# What to produce
What is needed is an exact copy of the listing, with no pictures in it.

# Input
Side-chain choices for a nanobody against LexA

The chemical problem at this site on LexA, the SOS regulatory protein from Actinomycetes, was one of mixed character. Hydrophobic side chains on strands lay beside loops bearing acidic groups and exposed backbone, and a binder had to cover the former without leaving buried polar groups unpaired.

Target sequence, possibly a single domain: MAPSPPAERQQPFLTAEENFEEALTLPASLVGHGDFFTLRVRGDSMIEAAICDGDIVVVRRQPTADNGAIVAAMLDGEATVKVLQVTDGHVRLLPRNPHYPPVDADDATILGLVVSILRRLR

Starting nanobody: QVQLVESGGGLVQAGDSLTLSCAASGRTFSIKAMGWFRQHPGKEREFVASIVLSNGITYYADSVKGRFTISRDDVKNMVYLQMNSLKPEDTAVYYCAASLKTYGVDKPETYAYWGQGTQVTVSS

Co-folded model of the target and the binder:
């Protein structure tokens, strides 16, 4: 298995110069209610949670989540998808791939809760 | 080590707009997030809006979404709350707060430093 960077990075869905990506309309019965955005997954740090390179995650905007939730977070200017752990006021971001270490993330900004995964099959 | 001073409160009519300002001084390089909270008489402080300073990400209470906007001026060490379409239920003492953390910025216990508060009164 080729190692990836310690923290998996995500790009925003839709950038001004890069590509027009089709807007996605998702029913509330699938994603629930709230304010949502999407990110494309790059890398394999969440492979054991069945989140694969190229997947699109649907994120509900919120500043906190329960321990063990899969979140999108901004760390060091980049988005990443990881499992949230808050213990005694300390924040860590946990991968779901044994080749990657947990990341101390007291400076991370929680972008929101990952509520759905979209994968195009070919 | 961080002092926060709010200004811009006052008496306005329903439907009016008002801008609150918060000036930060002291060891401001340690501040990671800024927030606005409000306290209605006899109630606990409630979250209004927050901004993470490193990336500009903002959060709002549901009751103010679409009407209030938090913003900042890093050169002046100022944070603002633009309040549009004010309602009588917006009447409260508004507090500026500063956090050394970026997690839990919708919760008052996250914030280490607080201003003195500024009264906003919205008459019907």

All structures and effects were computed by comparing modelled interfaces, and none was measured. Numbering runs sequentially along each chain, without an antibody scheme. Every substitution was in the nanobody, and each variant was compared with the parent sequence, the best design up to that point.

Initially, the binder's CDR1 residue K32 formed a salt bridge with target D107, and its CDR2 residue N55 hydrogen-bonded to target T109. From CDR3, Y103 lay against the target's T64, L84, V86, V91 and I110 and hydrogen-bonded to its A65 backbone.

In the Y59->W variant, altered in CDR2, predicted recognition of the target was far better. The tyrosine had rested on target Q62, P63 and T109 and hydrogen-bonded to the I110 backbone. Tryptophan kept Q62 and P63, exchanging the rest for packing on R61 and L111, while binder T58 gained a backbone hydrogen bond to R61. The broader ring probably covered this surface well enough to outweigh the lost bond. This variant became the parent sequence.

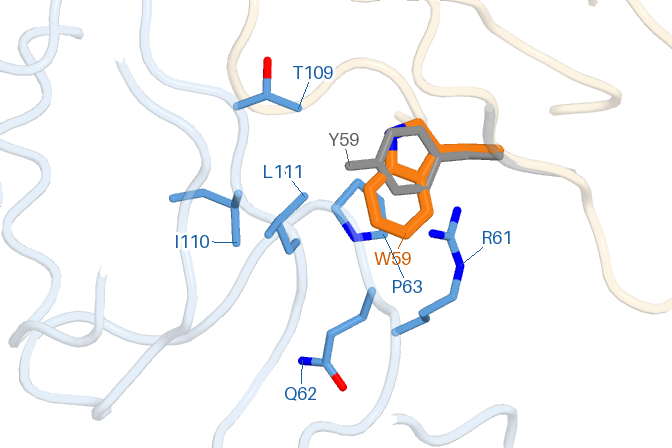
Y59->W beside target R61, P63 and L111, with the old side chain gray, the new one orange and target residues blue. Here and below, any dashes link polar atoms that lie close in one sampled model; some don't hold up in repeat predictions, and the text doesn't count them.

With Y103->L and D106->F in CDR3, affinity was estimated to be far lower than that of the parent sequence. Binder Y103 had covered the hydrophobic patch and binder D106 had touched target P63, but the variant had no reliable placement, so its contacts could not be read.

# Response to this task
Side-chain choices for a nanobody against LexA

The chemical problem at this site on LexA, the SOS regulatory protein from Actinomycetes, was one of mixed character. Hydrophobic side chains on strands lay beside loops bearing acidic groups and exposed backbone, and a binder had to cover the former without leaving buried polar groups unpaired.

Target sequence, possibly a single domain: MAPSPPAERQQPFLTAEENFEEALTLPASLVGHGDFFTLRVRGDSMIEAAICDGDIVVVRRQPTADNGAIVAAMLDGEATVKVLQVTDGHVRLLPRNPHYPPVDADDATILGLVVSILRRLR

Starting nanobody: QVQLVESGGGLVQAGDSLTLSCAASGRTFSIKAMGWFRQHPGKEREFVASIVLSNGITYYADSVKGRFTISRDDVKNMVYLQMNSLKPEDTAVYYCAASLKTYGVDKPETYAYWGQGTQVTVSS

Co-folded model of the target and the binder:
């Protein structure tokens, strides 16, 4: 298995110069209610949670989540998808791939809760 | 080590707009997030809006979404709350707060430093 960077990075869905990506309309019965955005997954740090390179995650905007939730977070200017752990006021971001270490993330900004995964099959 | 001073409160009519300002001084390089909270008489402080300073990400209470906007001026060490379409239920003492953390910025216990508060009164 080729190692990836310690923290998996995500790009925003839709950038001004890069590509027009089709807007996605998702029913509330699938994603629930709230304010949502999407990110494309790059890398394999969440492979054991069945989140694969190229997947699109649907994120509900919120500043906190329960321990063990899969979140999108901004760390060091980049988005990443990881499992949230808050213990005694300390924040860590946990991968779901044994080749990657947990990341101390007291400076991370929680972008929101990952509520759905979209994968195009070919 | 961080002092926060709010200004811009006052008496306005329903439907009016008002801008609150918060000036930060002291060891401001340690501040990671800024927030606005409000306290209605006899109630606990409630979250209004927050901004993470490193990336500009903002959060709002549901009751103010679409009407209030938090913003900042890093050169002046100022944070603002633009309040549009004010309602009588917006009447409260508004507090500026500063956090050394970026997690839990919708919760008052996250914030280490607080201003003195500024009264906003919205008459019907």

All structures and effects were computed by comparing modelled interfaces, and none was measured. Numbering runs sequentially along each chain, without an antibody scheme. Every substitution was in the nanobody, and each variant was compared with the parent sequence, the best design up to that point.

Initially, the binder's CDR1 residue K32 formed a salt bridge with target D107, and its CDR2 residue N55 hydrogen-bonded to target T109. From CDR3, Y103 lay against the target's T64, L84, V86, V91 and I110 and hydrogen-bonded to its A65 backbone.

In the Y59->W variant, altered in CDR2, predicted recognition of the target was far better. The tyrosine had rested on target Q62, P63 and T109 and hydrogen-bonded to the I110 backbone. Tryptophan kept Q62 and P63, exchanging the rest for packing on R61 and L111, while binder T58 gained a backbone hydrogen bond to R61. The broader ring probably covered this surface well enough to outweigh the lost bond. This variant became the parent sequence.

Y59->W beside target R61, P63 and L111, with the old side chain gray, the new one orange and target residues blue. Here and below, any dashes link polar atoms that lie close in one sampled model; some don't hold up in repeat predictions, and the text doesn't count them.

With Y103->L and D106->F in CDR3, affinity was estimated to be far lower than that of the parent sequence. Binder Y103 had covered the hydrophobic patch and binder D106 had touched target P63, but the variant had no reliable placement, so its contacts could not be read.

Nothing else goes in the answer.